Just so you don’t think all of my anger is directed at old ladies, there was this little kid I saw that deserved some cancer. This little shit was one of about twelve of Pedro and Maria’s brood of illegal refugee children, probably all of them from some South American country I’ve never heard of, ruled by a small-prick dictator who has people shot for catching malaria. This future criminal, certainly no older than three, purposely knocked over a big display in the video rental store. While the one employee present at the time cleaned up the mess, that little shit stole a bunch of candy and walked out of the store. (I wonder if he’s related to those fuckers who keep stealing my trashcans.) His mother caught him a few minutes later and tried to make him apologize, but he didn’t. Maybe he hadn’t learned to talk yet or, more likely, he didn’t speak any English. At first, I was thinking immolation or cancer, but then I decided drop-kicking the kid into traffic would be more hilarious.

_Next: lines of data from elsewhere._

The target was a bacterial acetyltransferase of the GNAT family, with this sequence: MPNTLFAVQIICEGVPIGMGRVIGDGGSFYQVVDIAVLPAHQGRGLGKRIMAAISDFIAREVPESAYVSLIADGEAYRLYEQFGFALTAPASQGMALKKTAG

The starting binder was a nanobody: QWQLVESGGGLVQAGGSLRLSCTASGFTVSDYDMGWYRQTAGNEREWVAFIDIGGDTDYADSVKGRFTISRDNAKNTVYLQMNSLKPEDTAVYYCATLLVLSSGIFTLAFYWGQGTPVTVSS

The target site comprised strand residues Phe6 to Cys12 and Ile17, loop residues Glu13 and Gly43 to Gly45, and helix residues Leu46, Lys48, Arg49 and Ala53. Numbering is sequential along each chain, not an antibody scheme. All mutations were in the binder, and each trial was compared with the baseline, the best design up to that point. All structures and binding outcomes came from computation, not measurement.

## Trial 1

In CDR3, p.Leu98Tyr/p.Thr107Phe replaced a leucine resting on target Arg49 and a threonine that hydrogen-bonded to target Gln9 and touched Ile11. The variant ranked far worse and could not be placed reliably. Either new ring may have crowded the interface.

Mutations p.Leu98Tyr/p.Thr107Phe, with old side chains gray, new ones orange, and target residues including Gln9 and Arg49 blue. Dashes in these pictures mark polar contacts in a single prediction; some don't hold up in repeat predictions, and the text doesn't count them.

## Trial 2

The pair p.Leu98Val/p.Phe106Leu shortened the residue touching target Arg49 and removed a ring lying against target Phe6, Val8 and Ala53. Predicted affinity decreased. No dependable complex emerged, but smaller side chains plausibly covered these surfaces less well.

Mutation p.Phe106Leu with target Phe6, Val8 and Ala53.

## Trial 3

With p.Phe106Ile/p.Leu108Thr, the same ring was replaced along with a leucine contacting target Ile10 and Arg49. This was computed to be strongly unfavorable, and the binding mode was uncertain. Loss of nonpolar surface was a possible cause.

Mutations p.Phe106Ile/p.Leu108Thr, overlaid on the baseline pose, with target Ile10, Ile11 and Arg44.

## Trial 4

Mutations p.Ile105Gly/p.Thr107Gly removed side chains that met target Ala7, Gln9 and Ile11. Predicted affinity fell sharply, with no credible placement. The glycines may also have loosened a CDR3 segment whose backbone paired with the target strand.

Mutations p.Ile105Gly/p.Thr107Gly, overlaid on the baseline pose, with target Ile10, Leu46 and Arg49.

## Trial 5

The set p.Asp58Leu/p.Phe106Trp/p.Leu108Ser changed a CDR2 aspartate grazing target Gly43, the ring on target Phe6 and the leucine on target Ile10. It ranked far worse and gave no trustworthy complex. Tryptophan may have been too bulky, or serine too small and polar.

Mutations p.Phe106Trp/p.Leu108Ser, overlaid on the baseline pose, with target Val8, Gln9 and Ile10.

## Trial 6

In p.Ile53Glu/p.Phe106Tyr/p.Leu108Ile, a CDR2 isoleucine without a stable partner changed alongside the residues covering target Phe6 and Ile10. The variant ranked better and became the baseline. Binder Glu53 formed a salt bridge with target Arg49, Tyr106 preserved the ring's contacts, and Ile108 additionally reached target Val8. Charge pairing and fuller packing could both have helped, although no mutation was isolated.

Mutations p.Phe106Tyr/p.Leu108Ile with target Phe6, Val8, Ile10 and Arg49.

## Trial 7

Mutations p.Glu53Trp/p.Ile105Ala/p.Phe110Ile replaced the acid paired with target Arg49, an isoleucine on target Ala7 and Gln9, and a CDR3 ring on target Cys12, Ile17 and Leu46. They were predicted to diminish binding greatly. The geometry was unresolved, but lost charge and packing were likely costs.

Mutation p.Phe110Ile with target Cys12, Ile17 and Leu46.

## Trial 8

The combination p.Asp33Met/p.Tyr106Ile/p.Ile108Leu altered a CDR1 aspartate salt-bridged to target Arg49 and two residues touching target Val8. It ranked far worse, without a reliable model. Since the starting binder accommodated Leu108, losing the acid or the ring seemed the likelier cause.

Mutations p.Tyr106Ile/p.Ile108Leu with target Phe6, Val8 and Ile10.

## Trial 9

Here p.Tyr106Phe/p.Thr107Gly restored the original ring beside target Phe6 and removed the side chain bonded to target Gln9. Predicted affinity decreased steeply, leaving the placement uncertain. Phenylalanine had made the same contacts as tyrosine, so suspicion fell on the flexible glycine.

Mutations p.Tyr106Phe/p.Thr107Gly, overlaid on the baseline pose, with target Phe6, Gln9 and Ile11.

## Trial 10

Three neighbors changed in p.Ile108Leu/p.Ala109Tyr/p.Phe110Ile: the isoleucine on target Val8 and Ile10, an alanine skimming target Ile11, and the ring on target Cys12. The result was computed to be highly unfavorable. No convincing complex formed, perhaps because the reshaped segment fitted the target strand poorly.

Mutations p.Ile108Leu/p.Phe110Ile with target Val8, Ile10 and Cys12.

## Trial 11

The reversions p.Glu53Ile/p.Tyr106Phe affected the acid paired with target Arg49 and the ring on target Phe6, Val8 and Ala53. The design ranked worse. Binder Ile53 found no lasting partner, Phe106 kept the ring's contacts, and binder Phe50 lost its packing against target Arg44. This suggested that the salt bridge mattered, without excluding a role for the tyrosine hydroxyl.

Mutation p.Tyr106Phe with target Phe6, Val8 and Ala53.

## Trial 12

With my amazing powers, I would also dispatch Britney Spears. I may never have met her, but I’m sick of hearing about her worn-out twazzer. Honestly, if I gave two shits about Britney’s pooter, I’d pay K-Fed the two dollars he charges to smell his fingers. I’m serious—he’s standing on the median at a busy intersection near my house; he has a cardboard sign and everything. “Smell my Brit-Rich Fingers. Two Bucks.” He may not be a good rapper, but he’s a great entrepreneur. Anyway, Spears, Hilton, Lohan, Federline: flaming, ninja star-shaped cancer for all of them. The same goes for Madonna. I’ll take care of Gwyneth Paltrow while I’m at it. We’ll call it a twofer.

And this is just the tip of the asshole iceberg. I’d get rid of so many people, commies like Lenin and Stalin would look like failures. At least I’d have a good reason for killing everyone: they pissed me off. If I ever do develop these powers, I’m sure you’ll see it on the news … unless, of course, you pissed me off.